- Created by: John Godber
- Starring: Andrew Dunn Julia Ford Kate Layden Richard James Lewis Shona Lindsay Andrew Livingston Cheryl Prime Paul Rider Richard Ridings Mark Addy
- Opening theme: "Puttin' On the Ritz"
- Country of origin: United Kingdom
- No. of episodes: 6

Production
- Producer: Chris Parr
- Running time: 45–51 mins

Original release
- Network: BBC 2
- Release: 24 April – 29 May 1987

= The Ritz (TV series) =

1987 British TV series

The Ritz is a six-part BBC television series that aired in 1987. It was a comedy/drama set in a nightclub, where three bouncers—Chike played by Paul Rider, Skodge played by Andrew Dunn and Kenny played by Andrew Livingstone—helped to protect the newly formed Ritz night club from a rival club owner, Mad Mick, played by Richard Ridings.

==Production==
The series was written and co-directed by John Godber; his co-director was Martin Shardlow and was based on John Godber's stage play 'Putting On The Ritz' which premiered at the Leicester Haymarket Theatre in 1986. The same cast from the stage show appeared in the TV series.
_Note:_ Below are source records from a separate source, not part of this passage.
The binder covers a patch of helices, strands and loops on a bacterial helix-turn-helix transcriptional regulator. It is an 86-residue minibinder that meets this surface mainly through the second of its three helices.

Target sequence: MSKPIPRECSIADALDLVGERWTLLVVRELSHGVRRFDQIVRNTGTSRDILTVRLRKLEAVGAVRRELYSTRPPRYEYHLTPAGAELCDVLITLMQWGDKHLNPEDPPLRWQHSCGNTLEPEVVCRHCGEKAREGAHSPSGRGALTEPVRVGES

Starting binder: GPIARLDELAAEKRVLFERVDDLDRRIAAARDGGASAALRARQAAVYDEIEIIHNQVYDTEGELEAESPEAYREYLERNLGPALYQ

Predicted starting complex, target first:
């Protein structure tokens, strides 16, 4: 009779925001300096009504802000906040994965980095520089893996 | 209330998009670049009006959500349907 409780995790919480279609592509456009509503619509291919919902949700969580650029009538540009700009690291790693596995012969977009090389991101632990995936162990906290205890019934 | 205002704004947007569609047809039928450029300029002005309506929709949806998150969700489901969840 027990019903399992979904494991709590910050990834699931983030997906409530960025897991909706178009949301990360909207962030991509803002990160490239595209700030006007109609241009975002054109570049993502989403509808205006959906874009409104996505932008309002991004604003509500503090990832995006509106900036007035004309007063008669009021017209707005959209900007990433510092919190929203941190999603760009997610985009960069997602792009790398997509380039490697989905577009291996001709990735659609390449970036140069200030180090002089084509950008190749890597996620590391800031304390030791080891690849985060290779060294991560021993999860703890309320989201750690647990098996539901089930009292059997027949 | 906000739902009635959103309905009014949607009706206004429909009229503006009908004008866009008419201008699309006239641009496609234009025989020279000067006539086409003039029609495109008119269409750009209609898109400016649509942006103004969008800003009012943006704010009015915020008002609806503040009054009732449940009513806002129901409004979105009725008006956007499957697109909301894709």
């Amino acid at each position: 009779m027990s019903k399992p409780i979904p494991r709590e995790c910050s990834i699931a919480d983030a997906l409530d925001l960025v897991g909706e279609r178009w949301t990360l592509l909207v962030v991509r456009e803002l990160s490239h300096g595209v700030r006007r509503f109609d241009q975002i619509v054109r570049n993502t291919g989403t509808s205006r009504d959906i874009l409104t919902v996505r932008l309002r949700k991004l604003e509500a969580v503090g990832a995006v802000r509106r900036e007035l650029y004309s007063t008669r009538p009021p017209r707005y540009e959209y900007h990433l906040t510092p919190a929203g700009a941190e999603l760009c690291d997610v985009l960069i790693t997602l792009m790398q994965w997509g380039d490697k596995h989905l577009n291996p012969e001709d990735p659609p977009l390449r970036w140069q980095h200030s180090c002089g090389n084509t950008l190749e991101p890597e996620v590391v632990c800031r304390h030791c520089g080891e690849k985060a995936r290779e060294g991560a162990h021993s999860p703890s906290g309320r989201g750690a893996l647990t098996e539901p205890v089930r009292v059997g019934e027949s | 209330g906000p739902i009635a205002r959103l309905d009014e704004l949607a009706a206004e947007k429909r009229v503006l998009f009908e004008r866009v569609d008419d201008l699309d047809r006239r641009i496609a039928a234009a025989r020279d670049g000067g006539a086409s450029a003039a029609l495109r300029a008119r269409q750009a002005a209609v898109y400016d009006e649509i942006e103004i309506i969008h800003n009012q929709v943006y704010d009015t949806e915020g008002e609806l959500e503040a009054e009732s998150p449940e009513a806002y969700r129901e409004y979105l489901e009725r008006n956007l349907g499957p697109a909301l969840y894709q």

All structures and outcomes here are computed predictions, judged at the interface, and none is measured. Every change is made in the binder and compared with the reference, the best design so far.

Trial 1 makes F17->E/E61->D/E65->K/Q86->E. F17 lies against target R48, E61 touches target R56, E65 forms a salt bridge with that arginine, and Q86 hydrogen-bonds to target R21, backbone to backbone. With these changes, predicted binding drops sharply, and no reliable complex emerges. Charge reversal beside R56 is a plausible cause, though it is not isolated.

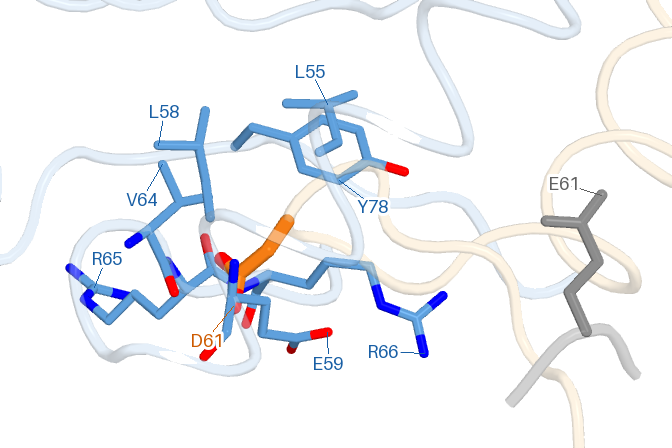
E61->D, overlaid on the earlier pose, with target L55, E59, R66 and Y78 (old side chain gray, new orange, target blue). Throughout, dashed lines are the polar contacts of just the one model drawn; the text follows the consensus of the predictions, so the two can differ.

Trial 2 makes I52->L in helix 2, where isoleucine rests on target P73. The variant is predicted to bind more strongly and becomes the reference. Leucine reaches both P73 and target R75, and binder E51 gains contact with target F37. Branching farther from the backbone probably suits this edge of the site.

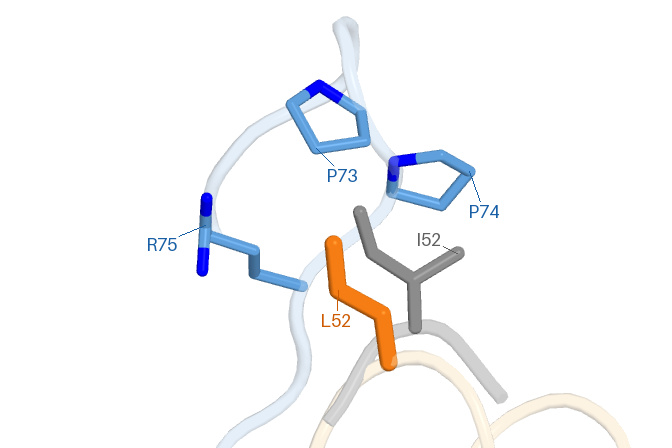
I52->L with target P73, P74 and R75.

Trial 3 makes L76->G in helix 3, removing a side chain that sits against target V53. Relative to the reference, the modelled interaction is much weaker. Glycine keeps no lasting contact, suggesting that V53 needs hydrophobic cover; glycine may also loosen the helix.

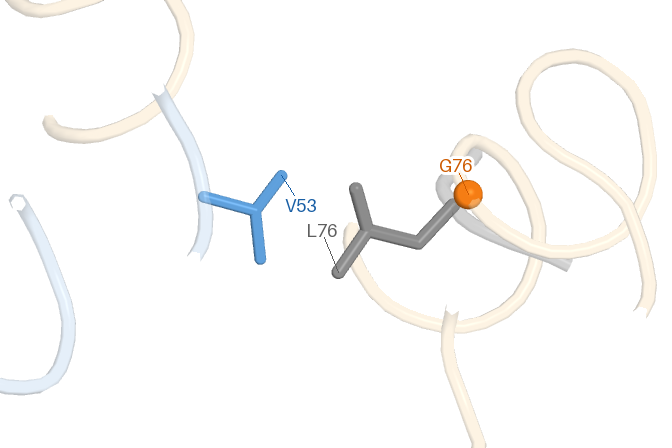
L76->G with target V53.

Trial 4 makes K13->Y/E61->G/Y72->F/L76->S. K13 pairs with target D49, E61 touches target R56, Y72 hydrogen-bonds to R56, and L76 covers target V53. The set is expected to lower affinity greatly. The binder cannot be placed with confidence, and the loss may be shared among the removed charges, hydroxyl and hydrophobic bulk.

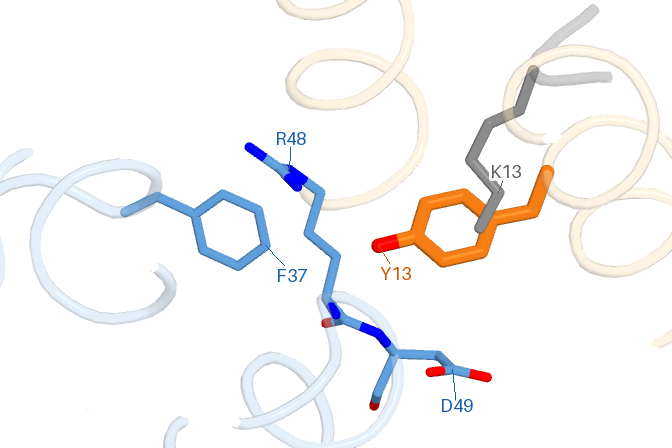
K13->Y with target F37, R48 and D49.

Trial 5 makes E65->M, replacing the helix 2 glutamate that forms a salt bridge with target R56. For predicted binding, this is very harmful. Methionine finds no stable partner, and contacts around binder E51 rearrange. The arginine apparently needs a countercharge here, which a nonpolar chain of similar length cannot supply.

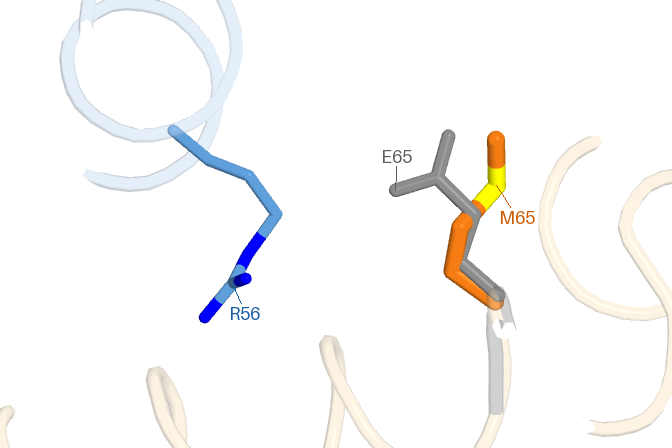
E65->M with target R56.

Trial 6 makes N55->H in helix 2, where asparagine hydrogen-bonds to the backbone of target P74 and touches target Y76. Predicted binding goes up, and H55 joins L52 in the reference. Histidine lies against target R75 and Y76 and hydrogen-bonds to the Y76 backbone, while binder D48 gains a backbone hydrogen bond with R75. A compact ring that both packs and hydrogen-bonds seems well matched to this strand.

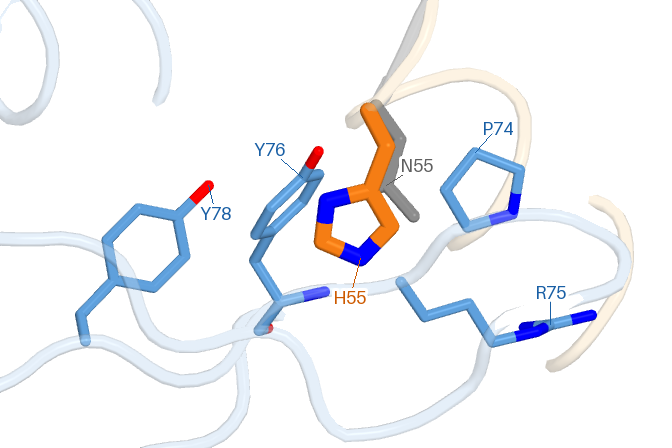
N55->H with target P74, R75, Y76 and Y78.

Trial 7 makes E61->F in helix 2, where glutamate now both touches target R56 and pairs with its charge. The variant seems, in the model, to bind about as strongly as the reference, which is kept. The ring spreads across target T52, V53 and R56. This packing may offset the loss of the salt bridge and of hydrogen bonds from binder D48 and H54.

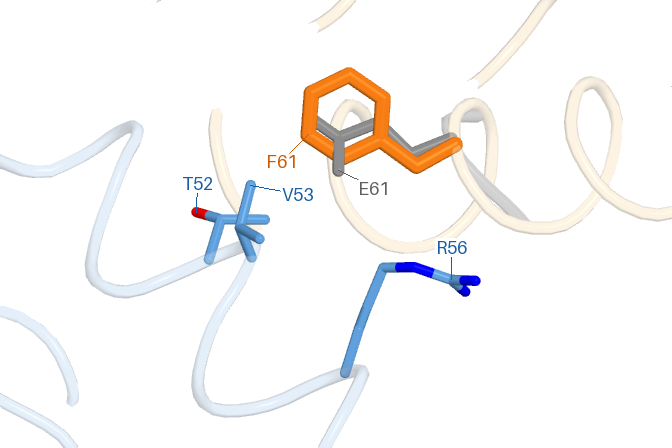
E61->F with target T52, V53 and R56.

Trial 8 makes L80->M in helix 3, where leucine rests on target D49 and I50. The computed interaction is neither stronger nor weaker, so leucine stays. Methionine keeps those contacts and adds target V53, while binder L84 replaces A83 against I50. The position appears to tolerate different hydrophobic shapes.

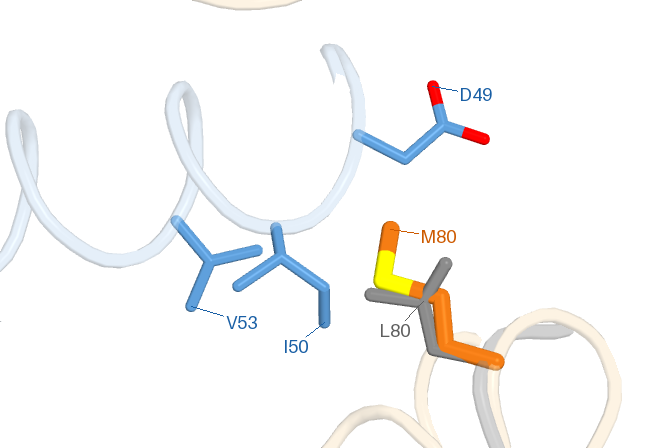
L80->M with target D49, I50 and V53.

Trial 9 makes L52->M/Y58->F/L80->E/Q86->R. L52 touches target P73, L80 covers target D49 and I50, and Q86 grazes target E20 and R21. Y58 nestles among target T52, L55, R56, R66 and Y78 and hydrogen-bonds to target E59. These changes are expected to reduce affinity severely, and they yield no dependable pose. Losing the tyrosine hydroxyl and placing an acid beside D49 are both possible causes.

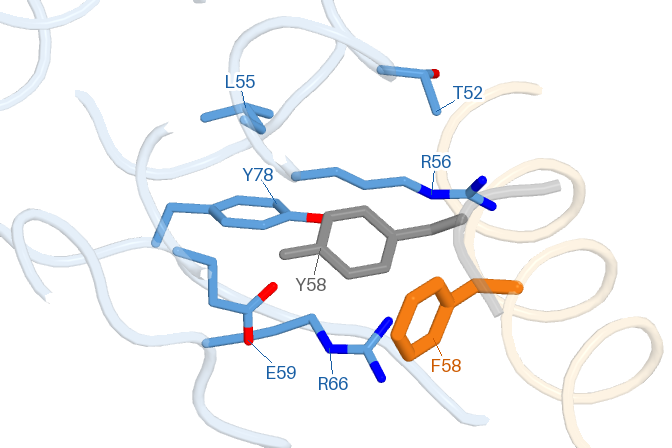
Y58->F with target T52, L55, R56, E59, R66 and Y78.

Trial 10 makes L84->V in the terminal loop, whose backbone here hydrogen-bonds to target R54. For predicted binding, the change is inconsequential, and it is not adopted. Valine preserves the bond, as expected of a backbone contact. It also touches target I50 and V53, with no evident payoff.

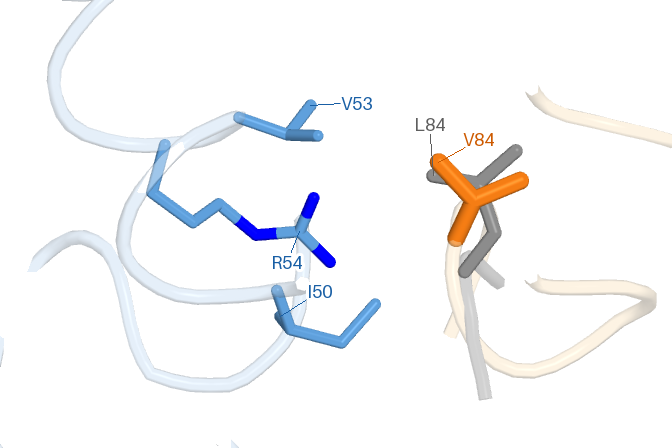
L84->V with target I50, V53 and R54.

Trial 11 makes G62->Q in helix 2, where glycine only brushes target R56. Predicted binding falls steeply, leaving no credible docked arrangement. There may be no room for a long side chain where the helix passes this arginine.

The series also spawned a one episode spin-off called The Continental.

Andrew Dunn later starred in Victoria Wood's sitcom Dinnerladies as Canteen Manager Tony, his fellow Ritz bouncers both made one-off appearances in the series, Paul Rider as the escaped criminal The Blender in the episode "Fog" and Andrew Livingstone played Norman the agoraphobic breadman in one first series episode "Monday".

==Cast==
- Richard James Lewis ... Eric
- Andrew Dunn ... Skodge
- Paul Rider ... Chike
- Andrew Livingston ... Kenny
- Martin Ronan ... Gary
- Mark Addy ... Tony
- Richard Ridings ... Mad Mick
- Julia Ford ... Carol

==Episodes==

| No. | Title | Directed by | Written by | Original release date |
| 1 | "Monday – Grand Opening Night: Eric's Dream" | John Godber and Martin Shardlow | John Godber | 24 April 1987 |
Eric has sunk all his redundancy money into buying The Ritz disco, unaware that the previous owners lasted a mere five hours due to intimidation from the rival local disco-owner, Mad Mick and his entourage.
| 2 | "Tuesday – Women Free Night: Skodge's Nightmare" | John Godber and Martin Shardlow | John Godber | 1 May 1987 |
Cheryl the box office girl arrives and causes quite a stir. Eric is not sure of Skodge's motives and becomes less so during the evening. He discovers that Elaine is Mad Mick's girlfriend.
| 3 | "Wednesday – Over Twenty-Five's Night: Chike's Nightmare" | John Godber and Martin Shardlow | John Godber | 8 May 1987 |
The Ritz throbs to the hits of yesteryear, with Chike on the door as bouncer, but he has family problems.
| 4 | "Thursday – Page Three Night" | John Godber and Martin Shardlow | John Godber | 15 May 1987 |
Gorgeous Gary is late, and not so gorgeous when he arrives. Carol wonders if she's on the shelf at 24. Tony, unfulfilled by the role of chef, itches to show his hidden talents. Eric, his brain teeming with ideas, has booked a special attraction.
| 5 | "Friday – Fancy Dress Night: Kenny's Nightmare" | John Godber and Martin Shardlow | John Godber | 22 May 1987 |
Tonight is fancy dress night down at the Ritz and Kenny is determined to find a woman. Will this be Kenny's night to find romance?
| 6 | "Saturday – St Valentine's Day Dance" | John Godber and Martin Shardlow | John Godber | 29 May 1987 |
To conclude an action-packed week at the Ritz, a night of hearts and flowers. But the tension mounts. Eric feels certain that Mad Mick's arrival is imminent. But when will he come and what will he do when he arrives?